Problem to solve:
Going through the entries below, find how many lines hold "lies", then give that number alone.

>>>

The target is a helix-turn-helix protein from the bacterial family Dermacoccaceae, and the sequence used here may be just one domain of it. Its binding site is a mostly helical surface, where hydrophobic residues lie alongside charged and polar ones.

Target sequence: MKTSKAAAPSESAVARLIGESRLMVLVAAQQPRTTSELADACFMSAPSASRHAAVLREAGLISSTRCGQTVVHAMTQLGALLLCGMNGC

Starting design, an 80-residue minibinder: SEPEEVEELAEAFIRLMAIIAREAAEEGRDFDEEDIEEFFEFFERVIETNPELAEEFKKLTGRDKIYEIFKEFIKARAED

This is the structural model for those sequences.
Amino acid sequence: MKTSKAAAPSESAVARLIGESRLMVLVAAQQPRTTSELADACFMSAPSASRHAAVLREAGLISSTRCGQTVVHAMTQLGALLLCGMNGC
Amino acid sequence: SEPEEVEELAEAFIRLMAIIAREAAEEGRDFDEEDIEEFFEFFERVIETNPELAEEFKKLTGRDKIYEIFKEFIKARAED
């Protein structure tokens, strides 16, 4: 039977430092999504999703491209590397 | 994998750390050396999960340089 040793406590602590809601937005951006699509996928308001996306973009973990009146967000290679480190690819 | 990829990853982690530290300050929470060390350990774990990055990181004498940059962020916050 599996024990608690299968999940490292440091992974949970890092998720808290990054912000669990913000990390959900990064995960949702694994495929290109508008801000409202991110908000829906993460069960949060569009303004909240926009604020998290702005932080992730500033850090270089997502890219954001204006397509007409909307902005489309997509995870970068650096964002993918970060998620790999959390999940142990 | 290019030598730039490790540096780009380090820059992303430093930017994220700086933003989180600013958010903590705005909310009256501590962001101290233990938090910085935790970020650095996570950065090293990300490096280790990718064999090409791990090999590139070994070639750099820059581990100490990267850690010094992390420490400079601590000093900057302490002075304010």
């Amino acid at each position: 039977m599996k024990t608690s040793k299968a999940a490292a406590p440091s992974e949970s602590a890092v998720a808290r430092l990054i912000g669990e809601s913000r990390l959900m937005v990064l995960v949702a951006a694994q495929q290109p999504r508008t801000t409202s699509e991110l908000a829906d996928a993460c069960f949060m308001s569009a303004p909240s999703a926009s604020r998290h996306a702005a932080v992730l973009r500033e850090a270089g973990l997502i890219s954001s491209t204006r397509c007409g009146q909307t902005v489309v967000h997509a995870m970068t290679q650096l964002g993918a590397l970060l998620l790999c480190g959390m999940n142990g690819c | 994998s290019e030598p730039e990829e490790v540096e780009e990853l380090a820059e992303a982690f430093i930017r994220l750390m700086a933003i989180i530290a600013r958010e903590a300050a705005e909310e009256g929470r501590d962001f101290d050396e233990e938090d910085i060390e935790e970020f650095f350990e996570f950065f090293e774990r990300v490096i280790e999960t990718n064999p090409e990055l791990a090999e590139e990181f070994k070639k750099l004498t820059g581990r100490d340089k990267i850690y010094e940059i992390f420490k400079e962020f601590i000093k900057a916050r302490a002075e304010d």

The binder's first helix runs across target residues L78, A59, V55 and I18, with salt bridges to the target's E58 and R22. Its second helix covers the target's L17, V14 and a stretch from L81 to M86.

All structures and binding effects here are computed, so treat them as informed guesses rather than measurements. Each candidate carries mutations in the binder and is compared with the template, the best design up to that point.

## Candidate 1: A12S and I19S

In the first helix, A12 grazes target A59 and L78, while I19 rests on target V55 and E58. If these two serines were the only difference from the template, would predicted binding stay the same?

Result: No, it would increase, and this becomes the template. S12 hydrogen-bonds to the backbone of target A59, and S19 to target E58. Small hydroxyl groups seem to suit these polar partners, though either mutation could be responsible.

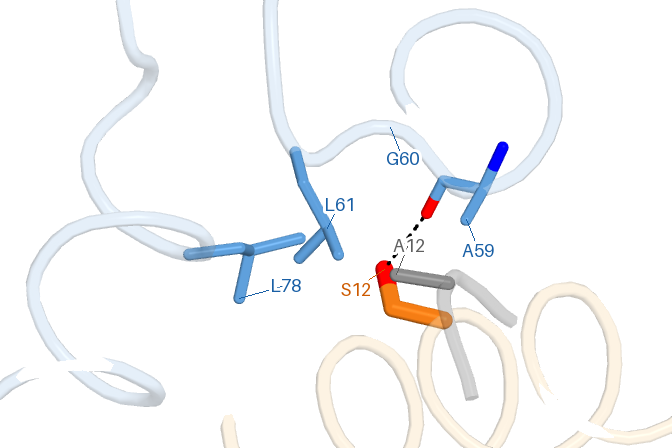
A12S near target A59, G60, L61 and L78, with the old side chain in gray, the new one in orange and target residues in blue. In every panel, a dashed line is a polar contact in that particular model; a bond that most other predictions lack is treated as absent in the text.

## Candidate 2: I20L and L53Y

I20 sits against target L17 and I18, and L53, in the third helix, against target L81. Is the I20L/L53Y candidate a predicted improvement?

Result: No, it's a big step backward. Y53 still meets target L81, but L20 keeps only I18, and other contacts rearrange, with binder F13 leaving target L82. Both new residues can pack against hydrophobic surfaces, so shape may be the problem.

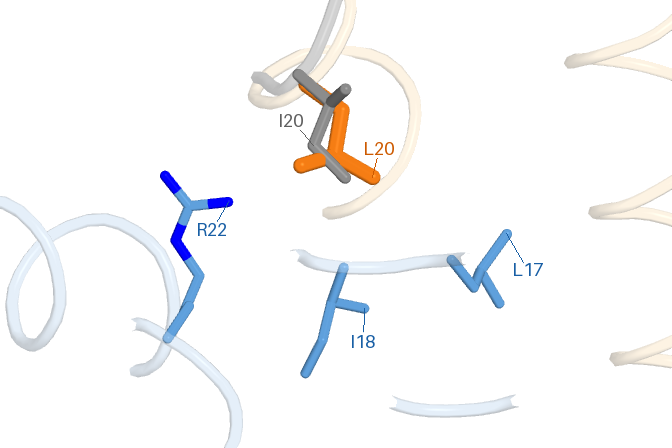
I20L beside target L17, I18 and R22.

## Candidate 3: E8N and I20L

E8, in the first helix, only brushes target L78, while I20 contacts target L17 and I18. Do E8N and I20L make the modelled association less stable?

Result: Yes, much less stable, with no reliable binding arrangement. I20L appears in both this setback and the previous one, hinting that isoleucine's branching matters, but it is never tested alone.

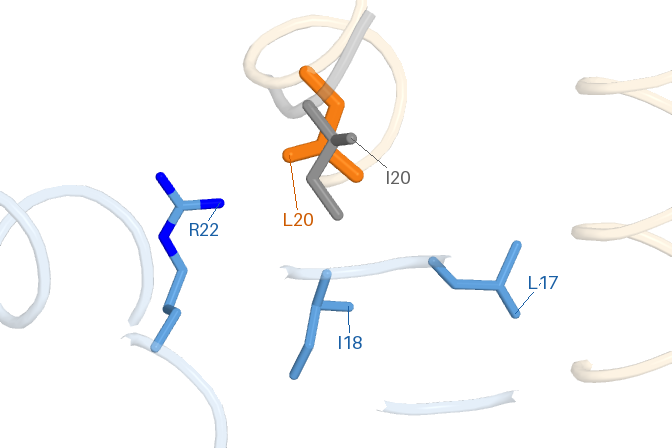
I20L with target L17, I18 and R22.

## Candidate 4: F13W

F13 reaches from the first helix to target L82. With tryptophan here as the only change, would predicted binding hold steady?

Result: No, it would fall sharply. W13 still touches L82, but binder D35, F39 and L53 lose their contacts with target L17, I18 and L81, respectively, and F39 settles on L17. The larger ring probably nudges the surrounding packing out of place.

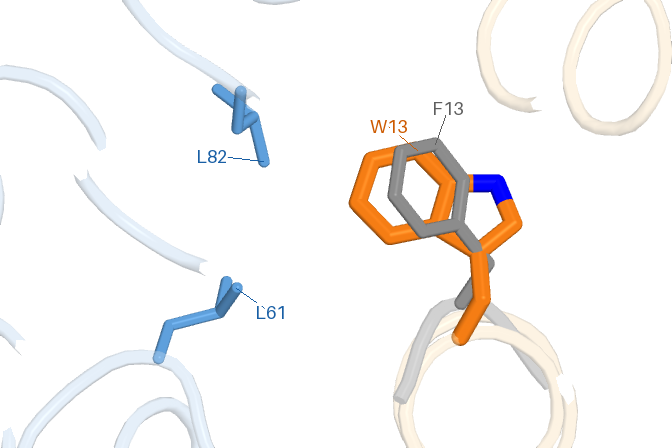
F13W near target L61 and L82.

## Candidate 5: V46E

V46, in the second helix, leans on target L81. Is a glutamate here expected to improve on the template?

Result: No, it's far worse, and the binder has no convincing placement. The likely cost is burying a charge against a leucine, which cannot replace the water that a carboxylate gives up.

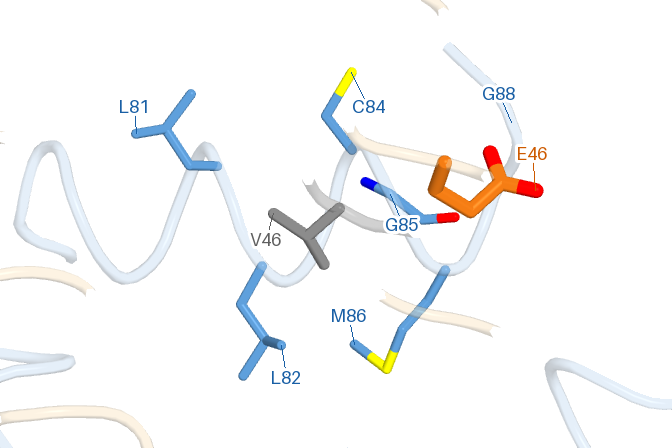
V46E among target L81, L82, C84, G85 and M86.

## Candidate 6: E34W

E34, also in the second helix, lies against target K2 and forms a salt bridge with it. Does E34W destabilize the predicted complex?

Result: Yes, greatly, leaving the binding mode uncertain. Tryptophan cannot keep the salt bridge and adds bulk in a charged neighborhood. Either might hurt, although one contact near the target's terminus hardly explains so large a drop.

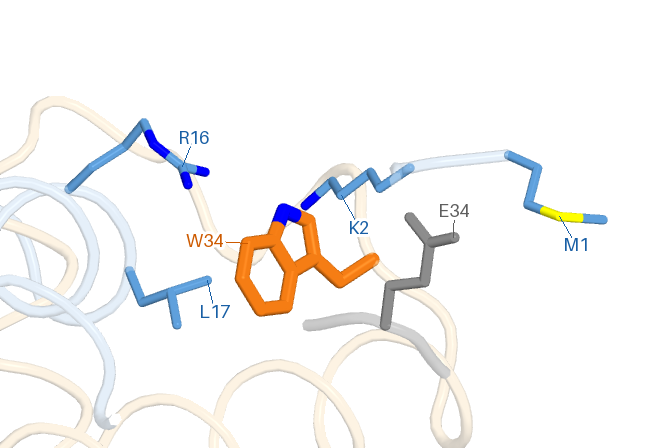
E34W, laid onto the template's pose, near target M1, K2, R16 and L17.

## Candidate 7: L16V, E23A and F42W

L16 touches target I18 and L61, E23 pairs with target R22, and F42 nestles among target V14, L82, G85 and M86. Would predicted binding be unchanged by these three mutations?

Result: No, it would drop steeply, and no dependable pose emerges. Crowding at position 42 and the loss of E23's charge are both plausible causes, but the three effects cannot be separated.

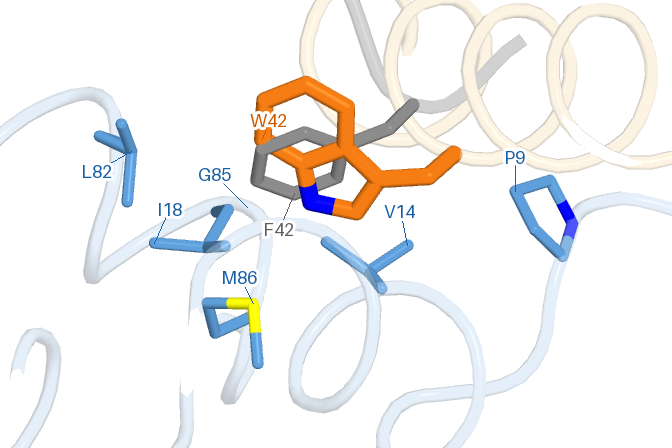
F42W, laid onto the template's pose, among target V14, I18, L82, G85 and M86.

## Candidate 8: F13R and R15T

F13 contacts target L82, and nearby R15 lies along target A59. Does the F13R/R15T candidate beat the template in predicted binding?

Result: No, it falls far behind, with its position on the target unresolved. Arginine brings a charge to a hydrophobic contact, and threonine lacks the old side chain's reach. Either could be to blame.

<<<

Exercise solution:
2